Laki-laki itu tersenyum. "Kok belom pulang?"
"Boleh gue tahu kenapa lo juga belom pulang?" Sierra menaikkan alisnya dengan tatapan penuh selidik ke laki-laki di hadapannya. Lagi-lagi, yang ditanya malah tersenyum dengan menawannya. Sierra menahan nafas selama beberapa saat sebelum akhirnya memilih untuk bermain-main dengan rok biru seragamnya. Semua orang juga tahu cowok ini menawan.
"Adik gue kan hari ini ada latihan futsal sampai jam 5. Disuruh jemput, deh. Padahal, enakkan juga di rumah. Bisa main, bisa tidur, bisa makan, bisa belajar..." Sierra menaikkan salah satu alisnya mendengar kata belajar. "Iya. Nggak bakal belajar gue."
"Dasar."
Hening.
Sierra memandang ke arah lalu lintas yang ada di luar pagar sekolahnya. Hari Selasa sore masih terbilang cukup sepi. Meskipun begitu, tidak lama lagi jalanan pasti penuh dengan mereka yang berbondong-bondong kembali ke rumah. Di sisi lain, laki-laki tadi asyik bersiul. Tidak ada kecanggungan dalam keheningan ini, dan Sierra menyukainya.
Ingin sekali gadis berambut hitam pekat itu tahu apa yang ada di pikiran laki-laki yang merupakan cinta pertamanya itu. Apa yang membuatnya bersiul? Apa yang membuatnya mengangguk-angguk menatap ke arah lalu lintas? Apa di dalam pikirannya, lagu favoritnya sedang diputar? Apa dia masih bertahan dengan selera musik super gaul, yang berarti lagu favoritnya saat ini adalah lagu Twerk It Like Miley?
Terlalu banyak pertanyaan yang ingin dilontarkan olehnya, tetapi dia berusaha keras untuk menahannya. Jika saja Sierra tidak membaca artikel majalah sekolah mengenai laki-laki di sampingnya, sudah pasti dia akan mencerocos ribut dan menghina-hinanya. Tapi, apa boleh buat? Saat ditanya oleh kru ekstrakurikuler jurnalistik mengenai tipe perempuan idealnya laki-laki disebelahnya ini menjawab dia menyukai mereka yang kalem, tenang, tahu mengendalikan diri, dewasa, dan anggun.

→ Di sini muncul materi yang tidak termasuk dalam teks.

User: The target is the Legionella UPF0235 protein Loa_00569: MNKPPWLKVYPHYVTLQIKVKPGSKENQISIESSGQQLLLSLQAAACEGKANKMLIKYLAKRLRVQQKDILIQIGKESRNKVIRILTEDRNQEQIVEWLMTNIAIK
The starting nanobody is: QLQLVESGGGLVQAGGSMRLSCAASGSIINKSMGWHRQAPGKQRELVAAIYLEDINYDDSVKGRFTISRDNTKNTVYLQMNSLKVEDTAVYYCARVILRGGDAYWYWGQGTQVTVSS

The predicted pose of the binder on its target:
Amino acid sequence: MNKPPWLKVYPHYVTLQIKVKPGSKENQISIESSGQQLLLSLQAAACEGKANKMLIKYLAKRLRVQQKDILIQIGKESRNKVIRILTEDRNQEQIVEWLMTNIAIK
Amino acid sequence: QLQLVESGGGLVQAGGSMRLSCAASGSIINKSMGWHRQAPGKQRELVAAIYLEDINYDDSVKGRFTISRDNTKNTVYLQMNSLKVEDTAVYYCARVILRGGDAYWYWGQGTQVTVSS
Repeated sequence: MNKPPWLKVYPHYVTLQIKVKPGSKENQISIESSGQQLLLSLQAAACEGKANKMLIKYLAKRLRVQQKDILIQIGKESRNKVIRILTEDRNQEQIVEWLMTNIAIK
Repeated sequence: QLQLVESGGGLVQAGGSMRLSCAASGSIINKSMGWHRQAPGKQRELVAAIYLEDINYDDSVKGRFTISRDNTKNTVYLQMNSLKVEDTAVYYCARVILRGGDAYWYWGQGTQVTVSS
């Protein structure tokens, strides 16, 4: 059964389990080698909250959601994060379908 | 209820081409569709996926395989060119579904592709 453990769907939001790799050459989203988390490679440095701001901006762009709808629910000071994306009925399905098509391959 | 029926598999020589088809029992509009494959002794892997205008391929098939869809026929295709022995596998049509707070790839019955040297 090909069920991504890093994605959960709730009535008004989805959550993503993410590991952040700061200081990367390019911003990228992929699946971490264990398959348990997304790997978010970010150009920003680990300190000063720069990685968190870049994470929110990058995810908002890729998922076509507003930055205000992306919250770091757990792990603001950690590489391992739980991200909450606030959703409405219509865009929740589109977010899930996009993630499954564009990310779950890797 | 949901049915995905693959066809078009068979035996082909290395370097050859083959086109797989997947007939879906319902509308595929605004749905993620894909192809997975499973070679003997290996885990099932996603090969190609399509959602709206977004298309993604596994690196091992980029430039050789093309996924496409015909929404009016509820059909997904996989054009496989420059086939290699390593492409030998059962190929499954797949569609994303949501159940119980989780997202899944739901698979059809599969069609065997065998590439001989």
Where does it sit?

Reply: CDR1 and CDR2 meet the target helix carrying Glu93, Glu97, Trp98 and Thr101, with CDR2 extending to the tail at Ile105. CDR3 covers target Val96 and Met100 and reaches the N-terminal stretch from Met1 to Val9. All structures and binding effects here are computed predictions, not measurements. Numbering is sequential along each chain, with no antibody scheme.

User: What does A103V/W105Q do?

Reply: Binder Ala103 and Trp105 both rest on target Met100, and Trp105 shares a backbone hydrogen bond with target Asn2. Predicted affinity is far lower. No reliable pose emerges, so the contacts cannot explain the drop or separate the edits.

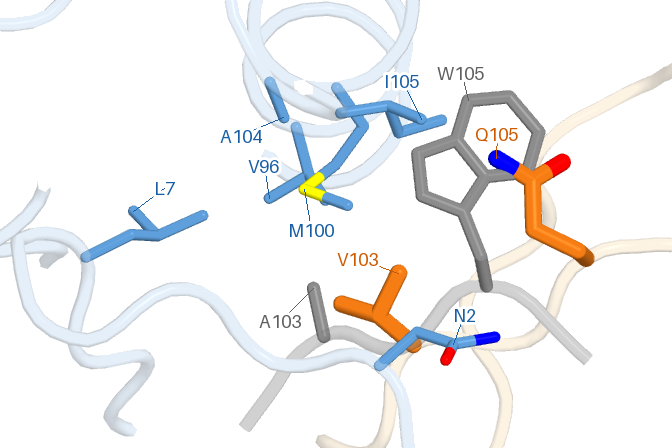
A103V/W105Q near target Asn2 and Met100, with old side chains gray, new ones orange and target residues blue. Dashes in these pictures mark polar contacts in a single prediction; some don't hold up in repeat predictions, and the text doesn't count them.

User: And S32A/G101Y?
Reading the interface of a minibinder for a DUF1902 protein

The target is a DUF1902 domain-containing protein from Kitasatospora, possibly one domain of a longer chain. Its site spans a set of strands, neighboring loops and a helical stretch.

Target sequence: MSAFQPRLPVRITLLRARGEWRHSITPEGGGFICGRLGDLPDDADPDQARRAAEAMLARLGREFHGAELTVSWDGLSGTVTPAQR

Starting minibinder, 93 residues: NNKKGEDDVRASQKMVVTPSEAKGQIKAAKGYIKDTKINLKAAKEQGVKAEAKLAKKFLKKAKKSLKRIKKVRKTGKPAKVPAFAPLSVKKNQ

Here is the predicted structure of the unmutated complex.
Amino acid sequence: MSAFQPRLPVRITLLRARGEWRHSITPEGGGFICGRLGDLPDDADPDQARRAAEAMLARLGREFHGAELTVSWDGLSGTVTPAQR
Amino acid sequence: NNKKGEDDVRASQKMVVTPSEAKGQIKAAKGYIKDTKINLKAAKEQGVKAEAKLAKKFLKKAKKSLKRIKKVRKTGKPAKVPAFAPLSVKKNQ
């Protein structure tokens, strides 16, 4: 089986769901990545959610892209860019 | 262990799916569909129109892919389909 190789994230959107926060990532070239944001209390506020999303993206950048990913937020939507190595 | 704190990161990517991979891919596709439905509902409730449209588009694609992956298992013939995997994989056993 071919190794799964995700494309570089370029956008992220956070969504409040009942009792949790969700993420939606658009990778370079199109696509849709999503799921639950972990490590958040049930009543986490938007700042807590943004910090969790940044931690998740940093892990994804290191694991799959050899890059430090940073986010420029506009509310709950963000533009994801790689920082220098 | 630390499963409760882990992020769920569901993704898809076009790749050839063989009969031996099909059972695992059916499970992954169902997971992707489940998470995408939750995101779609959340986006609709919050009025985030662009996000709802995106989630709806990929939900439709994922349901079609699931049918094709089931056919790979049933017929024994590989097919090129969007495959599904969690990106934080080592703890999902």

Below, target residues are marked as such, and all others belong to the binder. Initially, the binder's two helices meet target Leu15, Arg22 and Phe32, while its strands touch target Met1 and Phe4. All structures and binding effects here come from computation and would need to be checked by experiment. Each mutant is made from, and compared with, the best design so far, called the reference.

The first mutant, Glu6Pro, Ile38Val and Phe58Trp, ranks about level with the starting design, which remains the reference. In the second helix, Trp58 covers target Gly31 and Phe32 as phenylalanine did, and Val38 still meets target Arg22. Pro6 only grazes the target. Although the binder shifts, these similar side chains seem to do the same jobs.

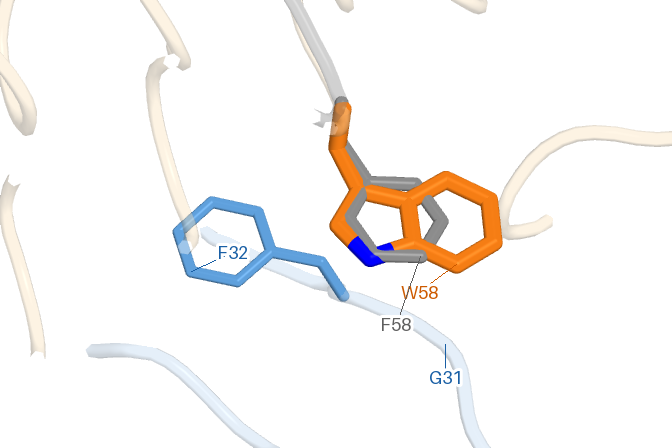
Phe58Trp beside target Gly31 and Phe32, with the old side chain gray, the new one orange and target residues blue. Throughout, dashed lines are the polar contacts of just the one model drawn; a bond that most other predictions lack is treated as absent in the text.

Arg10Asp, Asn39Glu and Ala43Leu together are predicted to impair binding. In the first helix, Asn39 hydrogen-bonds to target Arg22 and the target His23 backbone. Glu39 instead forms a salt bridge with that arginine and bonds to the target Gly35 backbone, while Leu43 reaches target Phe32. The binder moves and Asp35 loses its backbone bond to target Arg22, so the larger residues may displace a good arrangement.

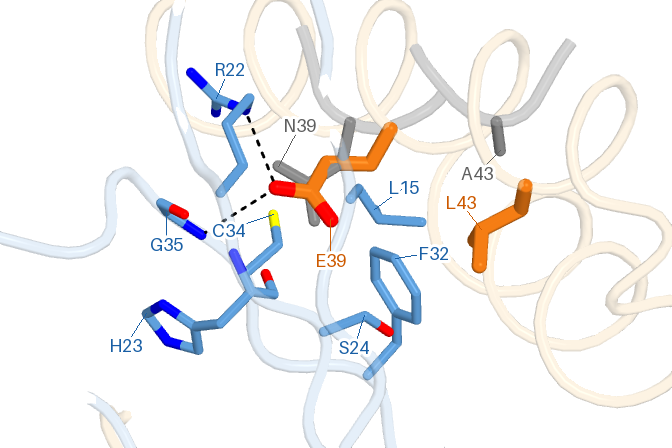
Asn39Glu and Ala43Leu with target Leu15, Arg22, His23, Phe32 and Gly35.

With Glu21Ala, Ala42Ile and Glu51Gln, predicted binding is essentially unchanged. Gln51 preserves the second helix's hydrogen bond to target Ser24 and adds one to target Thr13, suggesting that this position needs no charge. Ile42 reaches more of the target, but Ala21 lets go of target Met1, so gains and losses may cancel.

Sierra tidak kalem, apalagi tenang. Jangankan mengendalikan diri, mengendalikan ekspresi saja dia tidak bisa. Jika senang, dia akan melompat-lompat bahagia, bertepuk tangan, tertawa hingga terjengkang dari kursinya. Jika sedih, dia akan menunduk dan menggigiti bibirnya hingga berdarah. Jika marah, dia akan mencakar dirinya sendiri. Dewasa? Jangan ditanya. Bahkan tante kantin sering memelototinya karena satu dus lolipop Alpenliebe bisa dihabiskannya sendiri. Anggun? Apakah seorang perempuan dengan cara jalan oleng dan mengangkang itu anggun?
Tidak, Sierra bukan tipe wanita ideal laki-laki itu. Tetapi itu bukan berarti dia tidak berusaha untuk menjadi seperti apa yang diingikannya, sambil berharap, hanya sekali saja, laki-laki itu tidak melihatnya sebagai cewek konyol yang ekspresif.

KAMU SEDANG MEMBACA
To Love or To Be Loved
Teen FictionTak ada yang lebih tabah dari hujan bulan Juni Dirahasiakannya rintik rindunya kepada pohon berbunga itu, Tak ada yang lebih bijak dari hujan bulan Juni Dihapuskannya jejak-jejak kakinya yang ragu-ragu di jalan itu Tak ada yang lebih bijak d...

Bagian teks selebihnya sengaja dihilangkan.